The Formation of Halogenoalkanes Revision notes | A-Level Chemistry AQA

The Formation of Halogenoalkanes

This lesson covers:

How halogens undergo radical substitution reactions with alkanes
The reaction mechanism for the halogenation of alkanes
How chlorofluorocarbons are produced and their impact on the ozone layer

Photochemical halogenation of alkanes

Halogens react with alkanes in special light-induced reactions called photochemical reactions.

For the reaction to occur:

Ultraviolet (UV) light must be present.
This UV light provides the activation energy to start the reaction.

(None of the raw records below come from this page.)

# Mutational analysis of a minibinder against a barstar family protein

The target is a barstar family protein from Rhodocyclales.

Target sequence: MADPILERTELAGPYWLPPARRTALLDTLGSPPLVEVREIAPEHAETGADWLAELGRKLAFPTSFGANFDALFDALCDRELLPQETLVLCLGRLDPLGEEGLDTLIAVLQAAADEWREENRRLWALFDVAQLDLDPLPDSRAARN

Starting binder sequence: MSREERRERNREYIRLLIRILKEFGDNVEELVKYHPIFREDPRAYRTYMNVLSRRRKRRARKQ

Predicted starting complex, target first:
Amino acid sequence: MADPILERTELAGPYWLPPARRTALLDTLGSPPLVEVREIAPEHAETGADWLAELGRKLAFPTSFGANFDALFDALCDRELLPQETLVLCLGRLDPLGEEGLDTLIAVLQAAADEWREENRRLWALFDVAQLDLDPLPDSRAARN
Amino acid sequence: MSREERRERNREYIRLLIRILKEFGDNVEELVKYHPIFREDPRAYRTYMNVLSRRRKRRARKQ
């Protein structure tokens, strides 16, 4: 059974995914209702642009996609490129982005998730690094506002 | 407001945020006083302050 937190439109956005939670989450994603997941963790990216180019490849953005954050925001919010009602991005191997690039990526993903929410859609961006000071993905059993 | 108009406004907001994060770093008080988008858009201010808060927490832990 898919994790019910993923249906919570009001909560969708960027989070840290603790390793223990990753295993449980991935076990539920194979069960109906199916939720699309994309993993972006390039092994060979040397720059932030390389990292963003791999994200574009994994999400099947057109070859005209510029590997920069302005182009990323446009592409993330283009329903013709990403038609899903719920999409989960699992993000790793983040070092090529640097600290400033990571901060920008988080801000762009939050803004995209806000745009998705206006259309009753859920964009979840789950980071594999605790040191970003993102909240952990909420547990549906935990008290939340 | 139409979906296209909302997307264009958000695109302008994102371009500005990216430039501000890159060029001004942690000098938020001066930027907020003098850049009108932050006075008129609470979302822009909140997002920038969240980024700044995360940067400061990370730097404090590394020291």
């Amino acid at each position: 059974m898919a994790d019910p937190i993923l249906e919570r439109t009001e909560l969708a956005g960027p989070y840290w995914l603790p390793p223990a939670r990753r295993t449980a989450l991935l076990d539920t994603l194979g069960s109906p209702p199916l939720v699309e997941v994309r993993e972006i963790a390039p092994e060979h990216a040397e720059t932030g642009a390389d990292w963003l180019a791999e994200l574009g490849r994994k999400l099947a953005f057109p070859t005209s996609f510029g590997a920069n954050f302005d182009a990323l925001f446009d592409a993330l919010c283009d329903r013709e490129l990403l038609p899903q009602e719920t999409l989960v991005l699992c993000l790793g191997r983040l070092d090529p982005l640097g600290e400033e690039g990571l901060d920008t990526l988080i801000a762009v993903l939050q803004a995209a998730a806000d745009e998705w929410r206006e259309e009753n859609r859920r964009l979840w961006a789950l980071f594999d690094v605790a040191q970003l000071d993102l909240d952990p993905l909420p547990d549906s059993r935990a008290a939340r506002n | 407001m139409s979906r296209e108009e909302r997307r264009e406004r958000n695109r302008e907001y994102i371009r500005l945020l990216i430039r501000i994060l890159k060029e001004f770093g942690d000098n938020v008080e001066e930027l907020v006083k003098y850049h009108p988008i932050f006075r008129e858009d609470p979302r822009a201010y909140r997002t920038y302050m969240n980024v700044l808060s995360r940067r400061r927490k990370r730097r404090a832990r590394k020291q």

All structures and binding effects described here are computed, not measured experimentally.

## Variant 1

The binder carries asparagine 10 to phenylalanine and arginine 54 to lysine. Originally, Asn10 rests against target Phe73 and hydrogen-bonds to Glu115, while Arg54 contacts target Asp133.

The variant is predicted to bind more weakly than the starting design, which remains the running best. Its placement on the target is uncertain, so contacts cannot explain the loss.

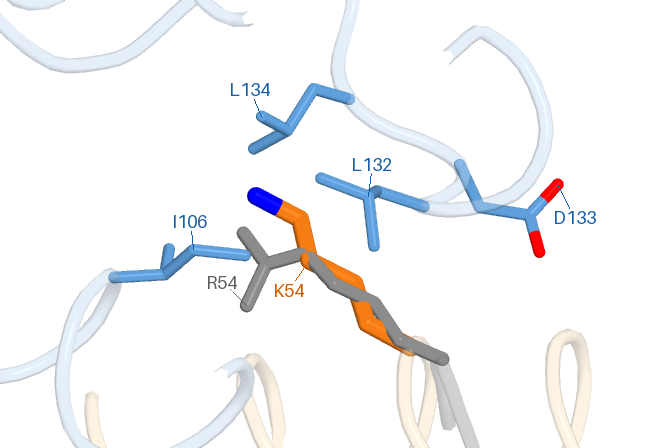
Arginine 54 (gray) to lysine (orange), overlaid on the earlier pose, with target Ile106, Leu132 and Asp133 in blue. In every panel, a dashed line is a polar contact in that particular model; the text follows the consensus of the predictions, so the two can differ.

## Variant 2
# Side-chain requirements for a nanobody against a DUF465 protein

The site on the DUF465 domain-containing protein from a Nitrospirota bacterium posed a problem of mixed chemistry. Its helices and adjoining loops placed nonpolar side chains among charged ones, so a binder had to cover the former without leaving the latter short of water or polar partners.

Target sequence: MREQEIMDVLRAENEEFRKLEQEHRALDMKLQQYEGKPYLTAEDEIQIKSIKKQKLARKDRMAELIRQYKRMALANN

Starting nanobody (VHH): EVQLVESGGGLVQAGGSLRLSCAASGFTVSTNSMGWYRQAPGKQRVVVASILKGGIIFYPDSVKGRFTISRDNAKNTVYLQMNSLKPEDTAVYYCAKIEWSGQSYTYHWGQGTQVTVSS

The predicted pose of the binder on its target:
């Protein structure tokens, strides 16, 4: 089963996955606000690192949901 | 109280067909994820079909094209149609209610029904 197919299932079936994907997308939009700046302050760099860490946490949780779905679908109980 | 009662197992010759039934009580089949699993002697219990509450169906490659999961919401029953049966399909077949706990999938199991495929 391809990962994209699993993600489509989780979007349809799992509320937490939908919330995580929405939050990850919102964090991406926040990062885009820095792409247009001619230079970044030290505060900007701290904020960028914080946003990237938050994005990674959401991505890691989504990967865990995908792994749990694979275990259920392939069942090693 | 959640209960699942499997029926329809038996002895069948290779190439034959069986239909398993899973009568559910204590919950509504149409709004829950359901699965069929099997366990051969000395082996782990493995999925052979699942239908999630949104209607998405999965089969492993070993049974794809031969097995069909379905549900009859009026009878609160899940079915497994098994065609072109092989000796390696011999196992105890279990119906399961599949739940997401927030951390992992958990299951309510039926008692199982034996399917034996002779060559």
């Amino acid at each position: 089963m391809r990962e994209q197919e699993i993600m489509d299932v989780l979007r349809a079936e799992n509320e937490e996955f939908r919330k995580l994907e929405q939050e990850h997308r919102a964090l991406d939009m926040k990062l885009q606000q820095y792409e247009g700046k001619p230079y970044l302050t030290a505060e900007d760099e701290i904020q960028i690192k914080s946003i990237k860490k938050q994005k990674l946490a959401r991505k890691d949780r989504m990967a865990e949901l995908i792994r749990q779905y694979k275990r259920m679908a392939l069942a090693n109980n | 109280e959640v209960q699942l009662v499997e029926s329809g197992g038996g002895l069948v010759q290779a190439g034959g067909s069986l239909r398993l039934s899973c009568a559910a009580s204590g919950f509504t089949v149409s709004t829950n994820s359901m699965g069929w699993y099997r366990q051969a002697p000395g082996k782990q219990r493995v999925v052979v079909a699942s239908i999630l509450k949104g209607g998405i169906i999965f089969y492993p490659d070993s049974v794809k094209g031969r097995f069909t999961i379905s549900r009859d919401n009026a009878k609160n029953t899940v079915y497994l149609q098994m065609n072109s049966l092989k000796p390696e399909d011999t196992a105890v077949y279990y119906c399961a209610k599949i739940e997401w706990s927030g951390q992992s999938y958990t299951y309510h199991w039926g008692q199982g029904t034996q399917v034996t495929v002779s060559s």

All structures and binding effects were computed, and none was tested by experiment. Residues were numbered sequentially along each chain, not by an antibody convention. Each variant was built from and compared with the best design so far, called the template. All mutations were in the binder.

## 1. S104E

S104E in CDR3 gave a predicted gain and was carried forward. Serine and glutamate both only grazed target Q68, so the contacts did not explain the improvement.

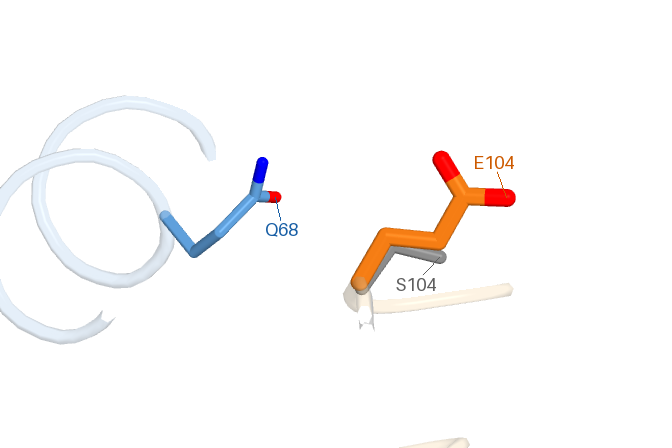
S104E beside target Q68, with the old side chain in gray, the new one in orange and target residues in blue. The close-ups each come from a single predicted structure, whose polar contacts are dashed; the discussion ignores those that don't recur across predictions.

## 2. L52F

The overall reaction is a substitution, where a hydrogen atom in the alkane molecule is replaced by a halogen atom like chlorine or bromine.

Free radical substitution mechanism

Photochemical halogenation of alkanes follows a three-step free radical substitution mechanism:

Initiation - UV light produces reactive radicals
Propagation - Radicals react in a chain reaction
Termination - Radicals join to form stable molecules

Methane reacts vigorously with chlorine gas in the presence of UV light, as represented by the equation:

CH₄ + Cl₂ ➔ CH₃Cl + HCl

The three-stage mechanism for this reaction is detailed below.

Stage 1 - Initiation

UV light breaks the Cl-Cl bond in chlorine via homolytic fission
This gives two chlorine radicals (Cl•):

Cl₂ ➔ 2Cl•

The unpaired electron makes Cl• highly reactive.

Stage 2 - Propagation

The chlorine radical attacks a methane molecule in a substitution reaction:

Cl• + CH₄ ➔ CH₃• + HCl

The methyl radical (CH₃•) attacks another chlorine molecule:

CH₃• + Cl₂ ➔ CH₃Cl + Cl•

This propagation cycle continues until reagents are used up.

Stage 3 - Termination

Two radicals join to form a stable covalent bond:

Cl• + CH₃• ➔ CH₃Cl

Other combinations like 2CH₃• ➔ C₂H₆ or 2Cl• ➔ Cl₂ are also possible.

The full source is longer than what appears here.